The 32-years-old hair to the Saudi throne has contradicted his own account on the connection between the House of Saud and the Wahhabi ideology.
This week, Saudi Crown Prince Mohammad bin Salman pretended he knows nothing about Wahhabism.
“Please define it for us. We’re not familiar with it. We don’t know about it,” bin Salman said in an interview with the US-based The Atlantic magazine published on April 2.
“No one can define Wahhabism. There is no Wahhabism. We don’t believe we have Wahhabism.

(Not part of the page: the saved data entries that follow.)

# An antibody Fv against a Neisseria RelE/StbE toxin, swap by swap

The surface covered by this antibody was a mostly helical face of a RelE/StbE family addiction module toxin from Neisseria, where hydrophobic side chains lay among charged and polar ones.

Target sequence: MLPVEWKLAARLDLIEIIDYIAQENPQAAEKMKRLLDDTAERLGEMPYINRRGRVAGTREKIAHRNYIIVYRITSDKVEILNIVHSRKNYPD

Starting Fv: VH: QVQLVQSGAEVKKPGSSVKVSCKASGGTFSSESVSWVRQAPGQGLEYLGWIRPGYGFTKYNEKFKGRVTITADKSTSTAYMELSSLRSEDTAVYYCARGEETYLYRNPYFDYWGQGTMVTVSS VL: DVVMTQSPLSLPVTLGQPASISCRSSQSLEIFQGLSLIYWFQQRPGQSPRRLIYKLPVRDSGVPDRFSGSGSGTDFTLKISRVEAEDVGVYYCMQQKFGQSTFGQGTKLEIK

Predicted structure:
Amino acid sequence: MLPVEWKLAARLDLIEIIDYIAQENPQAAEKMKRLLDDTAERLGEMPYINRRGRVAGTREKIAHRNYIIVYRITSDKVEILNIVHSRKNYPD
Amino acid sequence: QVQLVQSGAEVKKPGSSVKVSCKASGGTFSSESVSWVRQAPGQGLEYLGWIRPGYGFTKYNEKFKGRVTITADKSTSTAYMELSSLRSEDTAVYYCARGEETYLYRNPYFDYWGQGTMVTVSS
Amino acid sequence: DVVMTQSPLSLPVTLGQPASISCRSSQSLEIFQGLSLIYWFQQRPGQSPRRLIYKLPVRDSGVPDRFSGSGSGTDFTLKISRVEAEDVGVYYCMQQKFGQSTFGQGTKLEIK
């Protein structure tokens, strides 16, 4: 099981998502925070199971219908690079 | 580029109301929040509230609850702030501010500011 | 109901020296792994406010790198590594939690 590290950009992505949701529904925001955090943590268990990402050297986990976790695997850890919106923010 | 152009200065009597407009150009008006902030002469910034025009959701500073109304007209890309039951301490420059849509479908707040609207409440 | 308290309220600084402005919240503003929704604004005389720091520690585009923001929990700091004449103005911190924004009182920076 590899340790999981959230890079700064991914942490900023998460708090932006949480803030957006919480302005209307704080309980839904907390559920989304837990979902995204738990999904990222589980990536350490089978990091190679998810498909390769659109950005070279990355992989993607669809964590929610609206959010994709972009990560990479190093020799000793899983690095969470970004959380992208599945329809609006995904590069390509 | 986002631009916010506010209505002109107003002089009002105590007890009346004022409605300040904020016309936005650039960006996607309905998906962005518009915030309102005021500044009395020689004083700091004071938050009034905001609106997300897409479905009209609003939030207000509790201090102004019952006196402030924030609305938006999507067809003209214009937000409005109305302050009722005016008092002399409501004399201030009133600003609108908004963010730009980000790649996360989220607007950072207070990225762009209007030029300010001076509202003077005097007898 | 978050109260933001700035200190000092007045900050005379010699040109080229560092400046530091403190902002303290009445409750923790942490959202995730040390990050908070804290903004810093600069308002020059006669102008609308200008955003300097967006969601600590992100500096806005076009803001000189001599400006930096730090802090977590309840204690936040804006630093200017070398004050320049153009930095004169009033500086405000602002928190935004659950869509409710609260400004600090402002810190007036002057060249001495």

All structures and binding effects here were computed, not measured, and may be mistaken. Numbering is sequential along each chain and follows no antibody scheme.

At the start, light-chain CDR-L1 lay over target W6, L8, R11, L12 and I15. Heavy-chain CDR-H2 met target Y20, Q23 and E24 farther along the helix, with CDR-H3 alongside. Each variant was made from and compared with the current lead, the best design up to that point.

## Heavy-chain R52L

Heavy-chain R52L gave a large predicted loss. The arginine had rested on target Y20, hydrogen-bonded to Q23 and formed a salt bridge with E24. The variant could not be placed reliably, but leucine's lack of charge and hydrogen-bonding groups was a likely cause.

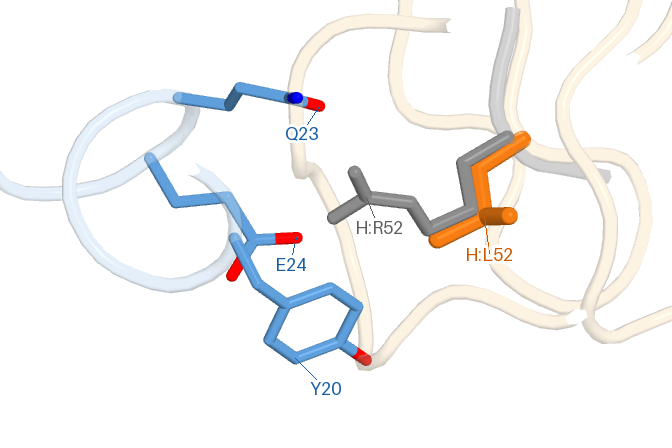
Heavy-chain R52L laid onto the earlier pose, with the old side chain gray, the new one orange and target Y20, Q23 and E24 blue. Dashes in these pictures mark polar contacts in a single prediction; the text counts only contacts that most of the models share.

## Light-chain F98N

We believe we have, in Saudi Arabia, Sunni and Shia,” the Saudi prince claimed.
However, bin Salman himself had acknowledged the role of Saudi government in spreading Wahhabism across the globe since 1980s.

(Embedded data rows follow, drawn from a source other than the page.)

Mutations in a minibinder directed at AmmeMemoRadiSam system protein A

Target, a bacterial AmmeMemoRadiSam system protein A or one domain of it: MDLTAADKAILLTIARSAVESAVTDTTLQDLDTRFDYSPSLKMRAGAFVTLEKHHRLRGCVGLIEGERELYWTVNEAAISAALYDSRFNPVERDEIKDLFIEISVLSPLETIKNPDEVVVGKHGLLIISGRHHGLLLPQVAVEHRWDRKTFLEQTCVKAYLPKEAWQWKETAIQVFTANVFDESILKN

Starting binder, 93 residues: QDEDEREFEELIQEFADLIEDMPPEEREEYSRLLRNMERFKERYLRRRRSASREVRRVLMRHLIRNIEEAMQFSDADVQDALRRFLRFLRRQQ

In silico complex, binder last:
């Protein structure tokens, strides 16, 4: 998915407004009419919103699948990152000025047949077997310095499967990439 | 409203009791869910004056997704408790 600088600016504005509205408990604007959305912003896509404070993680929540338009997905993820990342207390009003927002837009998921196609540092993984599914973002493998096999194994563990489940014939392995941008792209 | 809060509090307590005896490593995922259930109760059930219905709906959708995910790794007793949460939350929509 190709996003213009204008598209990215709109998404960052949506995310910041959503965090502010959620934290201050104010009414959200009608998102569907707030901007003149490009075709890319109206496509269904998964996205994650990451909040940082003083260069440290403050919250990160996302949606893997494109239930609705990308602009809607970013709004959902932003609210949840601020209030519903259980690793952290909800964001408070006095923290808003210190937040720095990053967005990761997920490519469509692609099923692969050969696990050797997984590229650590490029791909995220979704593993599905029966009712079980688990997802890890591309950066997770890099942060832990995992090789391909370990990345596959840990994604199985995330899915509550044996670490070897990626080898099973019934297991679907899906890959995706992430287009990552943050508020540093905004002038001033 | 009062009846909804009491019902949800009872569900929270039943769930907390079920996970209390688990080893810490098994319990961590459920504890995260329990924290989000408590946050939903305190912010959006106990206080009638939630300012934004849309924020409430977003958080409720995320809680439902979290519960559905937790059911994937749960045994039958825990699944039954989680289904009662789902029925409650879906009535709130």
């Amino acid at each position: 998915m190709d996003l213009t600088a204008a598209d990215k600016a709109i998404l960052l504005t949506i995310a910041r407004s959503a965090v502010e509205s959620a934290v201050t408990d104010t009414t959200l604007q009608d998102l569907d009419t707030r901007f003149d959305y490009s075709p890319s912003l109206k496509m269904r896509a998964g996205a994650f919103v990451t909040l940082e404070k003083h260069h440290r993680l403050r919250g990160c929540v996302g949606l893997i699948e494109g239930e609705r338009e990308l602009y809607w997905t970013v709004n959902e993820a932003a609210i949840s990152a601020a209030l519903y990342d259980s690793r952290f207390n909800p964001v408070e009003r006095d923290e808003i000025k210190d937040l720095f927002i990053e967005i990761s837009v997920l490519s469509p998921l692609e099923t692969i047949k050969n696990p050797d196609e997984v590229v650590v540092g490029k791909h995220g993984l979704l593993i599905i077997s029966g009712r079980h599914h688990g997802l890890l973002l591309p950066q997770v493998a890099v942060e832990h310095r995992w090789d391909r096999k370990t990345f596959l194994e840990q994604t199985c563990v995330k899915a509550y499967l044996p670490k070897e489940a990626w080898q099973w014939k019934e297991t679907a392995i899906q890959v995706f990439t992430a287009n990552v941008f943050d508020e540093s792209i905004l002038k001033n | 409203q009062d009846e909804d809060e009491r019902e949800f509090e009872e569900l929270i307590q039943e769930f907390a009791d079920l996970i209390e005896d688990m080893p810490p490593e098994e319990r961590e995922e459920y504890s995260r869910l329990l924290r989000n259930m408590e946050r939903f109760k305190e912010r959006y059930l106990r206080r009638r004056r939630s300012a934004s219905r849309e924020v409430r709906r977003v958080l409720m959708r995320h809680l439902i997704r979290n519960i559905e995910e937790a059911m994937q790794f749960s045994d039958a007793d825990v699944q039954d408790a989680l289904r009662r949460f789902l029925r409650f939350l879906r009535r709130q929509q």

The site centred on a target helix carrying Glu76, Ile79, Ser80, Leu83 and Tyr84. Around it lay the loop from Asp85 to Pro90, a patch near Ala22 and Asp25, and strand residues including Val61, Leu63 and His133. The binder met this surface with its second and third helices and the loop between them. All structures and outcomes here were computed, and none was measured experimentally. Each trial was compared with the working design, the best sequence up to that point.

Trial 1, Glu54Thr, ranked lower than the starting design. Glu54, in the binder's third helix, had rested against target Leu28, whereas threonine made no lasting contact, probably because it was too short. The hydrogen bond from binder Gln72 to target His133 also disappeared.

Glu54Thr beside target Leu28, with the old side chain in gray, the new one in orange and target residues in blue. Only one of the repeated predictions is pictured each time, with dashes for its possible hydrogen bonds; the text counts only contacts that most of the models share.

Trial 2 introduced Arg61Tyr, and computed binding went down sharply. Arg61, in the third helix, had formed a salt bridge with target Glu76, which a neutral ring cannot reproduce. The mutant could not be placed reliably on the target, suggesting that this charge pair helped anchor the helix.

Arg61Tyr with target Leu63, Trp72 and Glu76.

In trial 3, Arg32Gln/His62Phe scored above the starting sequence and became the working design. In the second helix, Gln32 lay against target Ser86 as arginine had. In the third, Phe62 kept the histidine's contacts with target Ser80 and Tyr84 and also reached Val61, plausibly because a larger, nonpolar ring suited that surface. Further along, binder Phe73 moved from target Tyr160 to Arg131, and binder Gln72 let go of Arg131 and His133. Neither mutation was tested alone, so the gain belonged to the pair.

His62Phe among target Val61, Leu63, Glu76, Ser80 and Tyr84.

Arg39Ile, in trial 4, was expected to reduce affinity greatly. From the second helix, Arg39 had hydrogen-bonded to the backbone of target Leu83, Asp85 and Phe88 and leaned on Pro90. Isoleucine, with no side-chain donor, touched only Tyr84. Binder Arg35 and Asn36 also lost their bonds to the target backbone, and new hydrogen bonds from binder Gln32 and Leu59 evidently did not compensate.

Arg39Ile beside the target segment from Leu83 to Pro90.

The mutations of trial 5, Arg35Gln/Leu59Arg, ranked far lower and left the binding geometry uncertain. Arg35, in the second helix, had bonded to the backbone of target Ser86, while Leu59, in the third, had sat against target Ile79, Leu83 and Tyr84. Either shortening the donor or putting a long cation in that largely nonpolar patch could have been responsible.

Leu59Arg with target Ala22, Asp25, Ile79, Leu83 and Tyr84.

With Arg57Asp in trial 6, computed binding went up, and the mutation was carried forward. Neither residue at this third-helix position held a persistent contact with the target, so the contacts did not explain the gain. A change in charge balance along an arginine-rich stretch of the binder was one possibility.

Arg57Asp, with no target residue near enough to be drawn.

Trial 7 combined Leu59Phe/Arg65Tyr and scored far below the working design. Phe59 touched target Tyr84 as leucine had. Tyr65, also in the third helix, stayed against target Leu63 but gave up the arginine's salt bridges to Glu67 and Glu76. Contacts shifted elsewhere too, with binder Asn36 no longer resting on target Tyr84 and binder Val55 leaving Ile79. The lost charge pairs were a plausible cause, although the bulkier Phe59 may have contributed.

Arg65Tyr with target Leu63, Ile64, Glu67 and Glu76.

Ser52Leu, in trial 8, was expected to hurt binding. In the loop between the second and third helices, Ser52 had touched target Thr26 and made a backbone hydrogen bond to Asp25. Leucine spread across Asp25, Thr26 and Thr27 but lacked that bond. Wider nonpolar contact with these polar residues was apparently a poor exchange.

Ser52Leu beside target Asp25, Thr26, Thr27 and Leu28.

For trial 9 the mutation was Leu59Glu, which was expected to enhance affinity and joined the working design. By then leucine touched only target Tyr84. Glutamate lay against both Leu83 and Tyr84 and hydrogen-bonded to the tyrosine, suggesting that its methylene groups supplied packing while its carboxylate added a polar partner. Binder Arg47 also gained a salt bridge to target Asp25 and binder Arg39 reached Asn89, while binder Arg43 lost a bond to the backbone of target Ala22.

In a talk with the Washington Post daily published on March 22, the Saudi prince said Saudi Arabia funded Wahhabism across the world as a result of Western countries asking Riyadh to help counter the Soviet Union during the Cold War.
Bin Salman said Saudi Arabia’s Western allies urged the country to invest in the construction and operation of (Wahhabi) mosques and madrassas overseas, in an effort to prevent encroachment in Muslim countries by the Soviet Union.
The crown prince went on to claim that successive Saudi governments had lost track of that effort and his government has to“get it all back”.
Wahhabism, founded in 18th-century by Muhammad ibn Abd al-Wahhab, is the version of Islam preached in and by Saudi Arabia.
It was originally the cornerstone of Saudi statehood, as the House of Saud could form its government early 20th century thanks to its alliance with Abd al-Wahhab descendants, the al-Sheikh family.
The sect has been described as an extreme interpretation of Islam, which sees followers of some Islamic sects including Shiites as apostates punishable by death.
Wahhabism is the trademark of many terror groups wreaking havoc in the Middle East and other regions, including the ISIS and Al-Qaeda.
The explosive growth of Wahhabism is blamed for the spread of global terrorism in the next decades.
The US State Department has estimated that over the past four decades Riyadh has invested more than $10bn into charitable foundations in an attempt to replace mainstream Sunni Islam with Wahhabism.
However, other estimates run as high as hundreds of billions of dollars.